They review the issue in the context of the United States’s First Amendment law and legal cases involving algorithms and libel.

The research points out two key issues to consider:

  • determining fault in a case of algorithm-based libel, and
  • the inability of news organizations to adopt defenses similar to those used by Google and other providers of algorithmic content.

For public figures as plaintiffs in libel cases, proving that the news algorithm was intended to cause harm could be difficult. If a news organization relied on an algorithm without any additional editorial oversight prior to publication, the case could be different. News organizations should be aware about liability concerning private plaintiffs, who can win a libel case by proving the negligence on the part of the news organization, the authors note.

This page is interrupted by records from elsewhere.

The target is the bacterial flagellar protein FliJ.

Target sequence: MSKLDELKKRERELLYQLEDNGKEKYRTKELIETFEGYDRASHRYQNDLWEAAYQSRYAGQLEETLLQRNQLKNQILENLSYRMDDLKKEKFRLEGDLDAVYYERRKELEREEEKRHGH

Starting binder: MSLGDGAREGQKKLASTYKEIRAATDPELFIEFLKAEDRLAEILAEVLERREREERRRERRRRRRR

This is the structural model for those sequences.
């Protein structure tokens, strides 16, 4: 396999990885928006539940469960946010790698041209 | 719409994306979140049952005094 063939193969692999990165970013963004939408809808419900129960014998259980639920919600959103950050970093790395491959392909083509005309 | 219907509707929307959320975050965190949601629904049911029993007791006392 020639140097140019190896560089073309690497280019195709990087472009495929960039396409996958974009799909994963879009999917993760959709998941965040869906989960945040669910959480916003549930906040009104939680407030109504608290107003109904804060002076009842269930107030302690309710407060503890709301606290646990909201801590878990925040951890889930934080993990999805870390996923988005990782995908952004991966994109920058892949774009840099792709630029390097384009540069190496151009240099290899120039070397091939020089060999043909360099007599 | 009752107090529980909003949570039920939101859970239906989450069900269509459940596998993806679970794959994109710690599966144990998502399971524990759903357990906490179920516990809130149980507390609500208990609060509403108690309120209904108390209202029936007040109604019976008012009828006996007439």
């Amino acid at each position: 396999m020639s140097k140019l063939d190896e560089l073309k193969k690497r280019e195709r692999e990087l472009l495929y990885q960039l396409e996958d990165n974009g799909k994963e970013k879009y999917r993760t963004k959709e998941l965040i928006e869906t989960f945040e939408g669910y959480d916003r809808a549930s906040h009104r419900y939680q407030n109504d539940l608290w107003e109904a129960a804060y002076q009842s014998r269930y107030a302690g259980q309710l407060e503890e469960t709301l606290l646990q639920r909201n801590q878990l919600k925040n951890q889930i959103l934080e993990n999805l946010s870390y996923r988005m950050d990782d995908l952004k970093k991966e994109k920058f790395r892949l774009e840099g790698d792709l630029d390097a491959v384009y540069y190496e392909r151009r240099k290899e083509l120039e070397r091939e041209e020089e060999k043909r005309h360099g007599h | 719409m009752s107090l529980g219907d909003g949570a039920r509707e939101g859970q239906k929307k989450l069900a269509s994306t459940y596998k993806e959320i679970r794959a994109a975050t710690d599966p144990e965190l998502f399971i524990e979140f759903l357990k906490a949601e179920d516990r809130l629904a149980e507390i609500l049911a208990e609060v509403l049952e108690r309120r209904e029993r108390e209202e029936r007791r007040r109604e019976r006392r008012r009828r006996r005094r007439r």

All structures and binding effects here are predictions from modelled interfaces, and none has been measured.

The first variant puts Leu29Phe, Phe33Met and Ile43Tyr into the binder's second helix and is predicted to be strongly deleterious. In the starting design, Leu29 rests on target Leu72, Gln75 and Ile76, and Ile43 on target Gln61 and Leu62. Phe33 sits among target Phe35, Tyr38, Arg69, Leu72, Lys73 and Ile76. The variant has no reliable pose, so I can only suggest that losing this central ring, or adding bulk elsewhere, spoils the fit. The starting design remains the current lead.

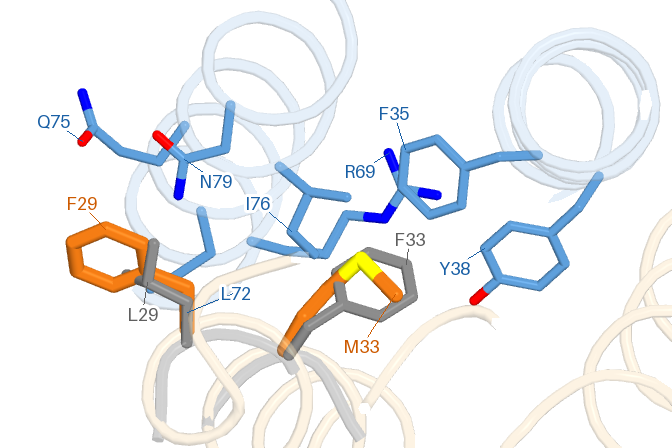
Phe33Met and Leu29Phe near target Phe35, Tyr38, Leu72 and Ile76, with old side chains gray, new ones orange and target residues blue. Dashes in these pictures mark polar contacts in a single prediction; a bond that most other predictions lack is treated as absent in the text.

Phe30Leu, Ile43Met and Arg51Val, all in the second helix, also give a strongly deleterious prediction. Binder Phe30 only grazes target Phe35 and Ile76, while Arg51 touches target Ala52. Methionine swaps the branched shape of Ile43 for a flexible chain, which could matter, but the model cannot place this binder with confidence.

The US law distinguishes between publishers and distributors. For example, Google has used the Section 230 of the Communications Decency Act to immunize itself from defamation suits arising from automated content. For news organizations, the case would not be the same. Their content, even if created algorithmically, would probably be evaluated as though it were produced through a traditional editorial process.

As the US law provides very good protection for libelious speech, news organizations in other countries are likely to face even stiffer penalties and greater regulations in situations in which automated journalism violates the law, the researchers conclude.

The article “Libel by Algorithm?” was published in Journalism & Mass Communication Quarterly and is available on the publisher’s website (free abstract).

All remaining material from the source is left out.